Special restrictions also apply to personal computers, cellular phones and certain other equipment that is used partly for personal purposes. These items must be used more than 50 percent of the time for business in order to qualify for expensing.

Write-offs for cars are also limited. No more than $3,060 of the car’s cost can be deducted on 1996 returns.

If you’re ordering equipment, be sure it can be delivered before year’s end. That’s because ordering and paying for the equipment by Dec. 31 isn’t enough to make the purchase deductible this year. The tax law requires the equipment to also be “placed in service” by year’s end.

“That means it’s got to be in your office and ready for use before the end of the year,” said Thomas Beneventi, a tax partner in the Schaumburg office of the national accounting firm of McGladrey & Pullen.

Before the year ends, consider paying all your outstanding bills for deductible business expenses, including utilities, insurance, telephone and subscription renewals to trade publications.

In most cases, you’ll be paying up only a few days or few weeks before the bills are due. But you’ll be getting the tax deductions a year early.

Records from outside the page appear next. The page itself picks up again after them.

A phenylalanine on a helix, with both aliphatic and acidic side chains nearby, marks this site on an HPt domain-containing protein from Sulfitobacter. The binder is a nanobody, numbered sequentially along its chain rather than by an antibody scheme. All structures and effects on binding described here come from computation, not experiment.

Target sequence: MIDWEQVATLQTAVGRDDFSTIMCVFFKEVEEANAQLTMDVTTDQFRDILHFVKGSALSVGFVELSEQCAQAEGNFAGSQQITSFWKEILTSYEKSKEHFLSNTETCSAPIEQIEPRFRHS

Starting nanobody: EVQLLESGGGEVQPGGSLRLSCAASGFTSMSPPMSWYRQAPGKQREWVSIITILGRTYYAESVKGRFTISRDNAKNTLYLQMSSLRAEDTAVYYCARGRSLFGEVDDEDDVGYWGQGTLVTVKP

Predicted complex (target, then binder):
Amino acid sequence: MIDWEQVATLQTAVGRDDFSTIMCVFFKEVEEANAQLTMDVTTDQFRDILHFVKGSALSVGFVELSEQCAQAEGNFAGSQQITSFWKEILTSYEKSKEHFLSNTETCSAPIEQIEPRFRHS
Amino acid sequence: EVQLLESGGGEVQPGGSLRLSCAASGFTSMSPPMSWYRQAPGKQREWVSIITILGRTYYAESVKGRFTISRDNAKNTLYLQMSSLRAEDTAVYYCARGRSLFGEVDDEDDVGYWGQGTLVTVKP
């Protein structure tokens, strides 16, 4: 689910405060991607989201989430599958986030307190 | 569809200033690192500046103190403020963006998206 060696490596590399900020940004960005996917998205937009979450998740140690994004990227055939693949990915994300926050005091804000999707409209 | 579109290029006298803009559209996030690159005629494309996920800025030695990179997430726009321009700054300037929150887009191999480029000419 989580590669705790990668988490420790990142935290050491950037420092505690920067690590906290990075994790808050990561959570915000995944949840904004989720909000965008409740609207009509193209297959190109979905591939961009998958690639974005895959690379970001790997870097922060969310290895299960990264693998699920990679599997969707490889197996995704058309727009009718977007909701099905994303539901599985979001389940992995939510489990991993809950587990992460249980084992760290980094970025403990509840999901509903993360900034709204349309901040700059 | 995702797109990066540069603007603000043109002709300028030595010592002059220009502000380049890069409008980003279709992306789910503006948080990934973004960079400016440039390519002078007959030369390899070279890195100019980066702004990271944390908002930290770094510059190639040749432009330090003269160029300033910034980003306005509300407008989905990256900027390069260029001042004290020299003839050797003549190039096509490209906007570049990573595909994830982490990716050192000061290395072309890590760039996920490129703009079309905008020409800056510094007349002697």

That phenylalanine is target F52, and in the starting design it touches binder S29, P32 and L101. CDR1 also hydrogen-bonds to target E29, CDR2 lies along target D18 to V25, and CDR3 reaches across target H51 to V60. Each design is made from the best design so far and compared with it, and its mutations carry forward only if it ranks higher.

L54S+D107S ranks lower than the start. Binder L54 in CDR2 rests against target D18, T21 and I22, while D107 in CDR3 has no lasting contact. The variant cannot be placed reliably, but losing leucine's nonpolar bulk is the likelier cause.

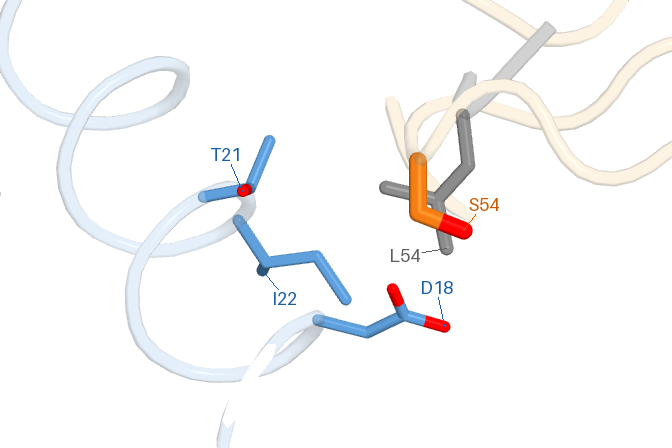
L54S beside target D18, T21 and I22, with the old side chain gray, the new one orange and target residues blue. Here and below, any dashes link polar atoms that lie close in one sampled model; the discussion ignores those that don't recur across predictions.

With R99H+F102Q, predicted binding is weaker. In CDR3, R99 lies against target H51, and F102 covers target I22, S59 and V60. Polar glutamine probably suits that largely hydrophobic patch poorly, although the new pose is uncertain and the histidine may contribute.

Membership dues in country clubs, luncheon clubs and other social clubs are no longer deductible as a business expense. But keep in mind that business-related meal and entertainment charges at a club are still 50 percent deductible. So if you receive a monthly statement from your club for such charges, paying the bill by Dec. 31 will make the business-related expenses deductible on your 1996 return.

Paying outstanding bills for health insurance premiums by year’s end may also bring hundreds of dollars in extra deductions for your 1996 return. Many self-employed individuals are eligible to write off 30 percent of their family’s health coverage costs without having to itemize or qualify for the itemized medical deduction.

But if you have a health insurance payment due in January, you’ll have to decide whether it’s worth paying the bill by Dec. 31 in order to reap the tax savings a year early or wait until next year to pay the bill and qualify for a bigger deduction. The deductible portion rises to 40 percent next year under the new health insurance reform law enacted by Congress last summer.

“I would recommend they make the insurance payment this year so they can get the deduction now,” said Beneventi. He figures next year’s increase in the deduction isn’t large enough to offset the advantage of getting the tax savings a year early for business owners who can make profitable use of the extra cash flow.